Collection entries:
--------

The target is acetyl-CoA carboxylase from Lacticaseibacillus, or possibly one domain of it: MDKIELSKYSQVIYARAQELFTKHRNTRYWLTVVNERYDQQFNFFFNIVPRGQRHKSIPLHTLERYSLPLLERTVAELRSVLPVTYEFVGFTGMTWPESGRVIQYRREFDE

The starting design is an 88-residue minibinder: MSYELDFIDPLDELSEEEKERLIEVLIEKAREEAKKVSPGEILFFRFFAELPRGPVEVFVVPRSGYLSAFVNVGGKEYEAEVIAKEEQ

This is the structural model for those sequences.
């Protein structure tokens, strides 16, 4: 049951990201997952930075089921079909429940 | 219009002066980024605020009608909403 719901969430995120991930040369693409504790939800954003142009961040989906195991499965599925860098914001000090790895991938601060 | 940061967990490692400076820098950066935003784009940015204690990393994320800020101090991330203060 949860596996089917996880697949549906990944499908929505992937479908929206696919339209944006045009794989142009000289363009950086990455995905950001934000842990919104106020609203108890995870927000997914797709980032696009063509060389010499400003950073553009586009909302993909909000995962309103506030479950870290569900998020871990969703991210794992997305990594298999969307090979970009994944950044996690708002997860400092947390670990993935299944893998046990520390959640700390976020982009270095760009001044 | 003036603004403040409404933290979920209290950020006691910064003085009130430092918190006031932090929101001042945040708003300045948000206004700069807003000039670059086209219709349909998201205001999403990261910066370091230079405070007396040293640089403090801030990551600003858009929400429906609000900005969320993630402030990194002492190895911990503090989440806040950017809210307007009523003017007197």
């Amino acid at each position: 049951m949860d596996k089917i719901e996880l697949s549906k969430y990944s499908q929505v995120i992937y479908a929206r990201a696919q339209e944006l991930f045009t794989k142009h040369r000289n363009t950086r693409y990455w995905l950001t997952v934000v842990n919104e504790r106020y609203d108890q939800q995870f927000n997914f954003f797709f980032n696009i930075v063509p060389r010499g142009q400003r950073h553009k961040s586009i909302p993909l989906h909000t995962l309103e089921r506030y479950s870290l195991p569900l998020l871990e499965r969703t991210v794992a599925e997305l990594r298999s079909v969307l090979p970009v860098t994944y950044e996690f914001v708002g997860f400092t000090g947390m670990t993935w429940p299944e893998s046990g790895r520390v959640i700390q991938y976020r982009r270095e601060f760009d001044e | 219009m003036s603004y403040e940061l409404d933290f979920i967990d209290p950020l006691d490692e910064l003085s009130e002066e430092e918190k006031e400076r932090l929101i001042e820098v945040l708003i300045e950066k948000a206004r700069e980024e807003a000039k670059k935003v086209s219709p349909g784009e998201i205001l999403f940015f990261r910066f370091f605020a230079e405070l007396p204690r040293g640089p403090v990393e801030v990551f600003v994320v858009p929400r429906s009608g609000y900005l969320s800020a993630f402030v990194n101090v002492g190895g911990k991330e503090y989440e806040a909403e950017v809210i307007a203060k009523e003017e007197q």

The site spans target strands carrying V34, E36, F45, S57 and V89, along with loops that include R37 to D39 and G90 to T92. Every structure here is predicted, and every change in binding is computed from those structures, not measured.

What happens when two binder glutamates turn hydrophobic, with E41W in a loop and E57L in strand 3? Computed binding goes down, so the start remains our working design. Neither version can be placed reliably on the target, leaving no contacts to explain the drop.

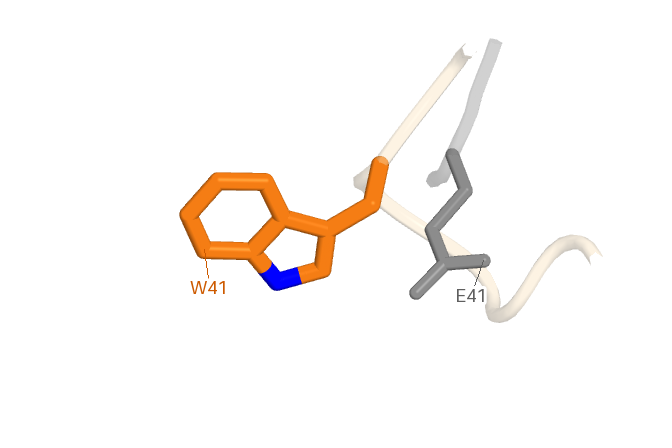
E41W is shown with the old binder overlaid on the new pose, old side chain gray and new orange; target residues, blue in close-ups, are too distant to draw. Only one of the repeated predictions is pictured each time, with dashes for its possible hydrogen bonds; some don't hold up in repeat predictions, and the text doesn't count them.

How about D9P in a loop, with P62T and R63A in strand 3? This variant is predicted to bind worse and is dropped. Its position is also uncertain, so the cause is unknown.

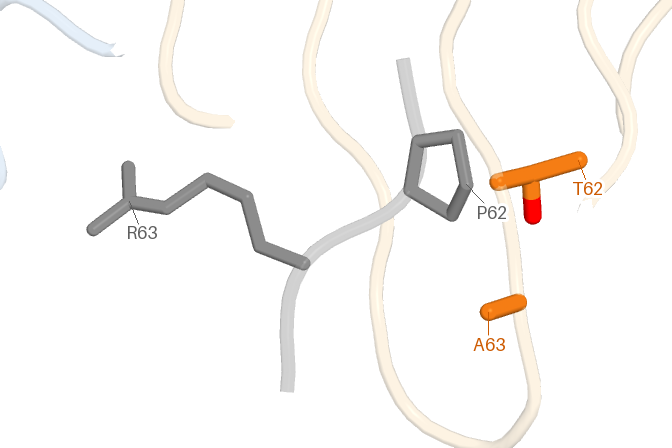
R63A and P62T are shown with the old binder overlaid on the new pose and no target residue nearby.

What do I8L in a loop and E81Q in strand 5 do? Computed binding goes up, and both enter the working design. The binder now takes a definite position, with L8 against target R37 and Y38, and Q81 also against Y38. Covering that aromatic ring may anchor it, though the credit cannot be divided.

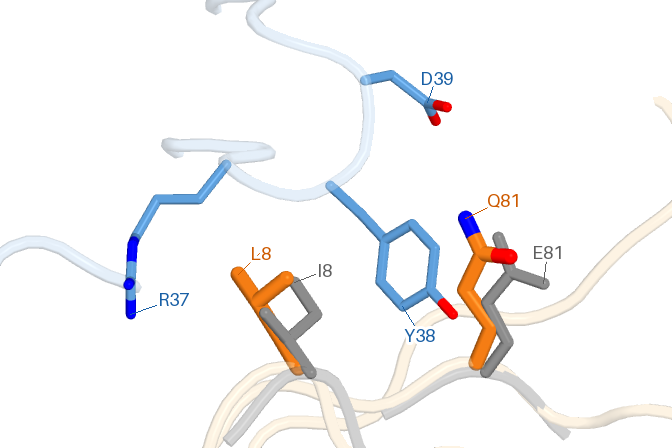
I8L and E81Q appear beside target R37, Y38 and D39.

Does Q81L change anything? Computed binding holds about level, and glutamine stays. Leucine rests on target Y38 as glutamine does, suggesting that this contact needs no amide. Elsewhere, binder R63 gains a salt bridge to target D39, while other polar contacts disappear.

--------

[ACTIVITY]:
Count every line above that includes the string "contacts", and answer with the count only.

[RESULT BELOW]:
2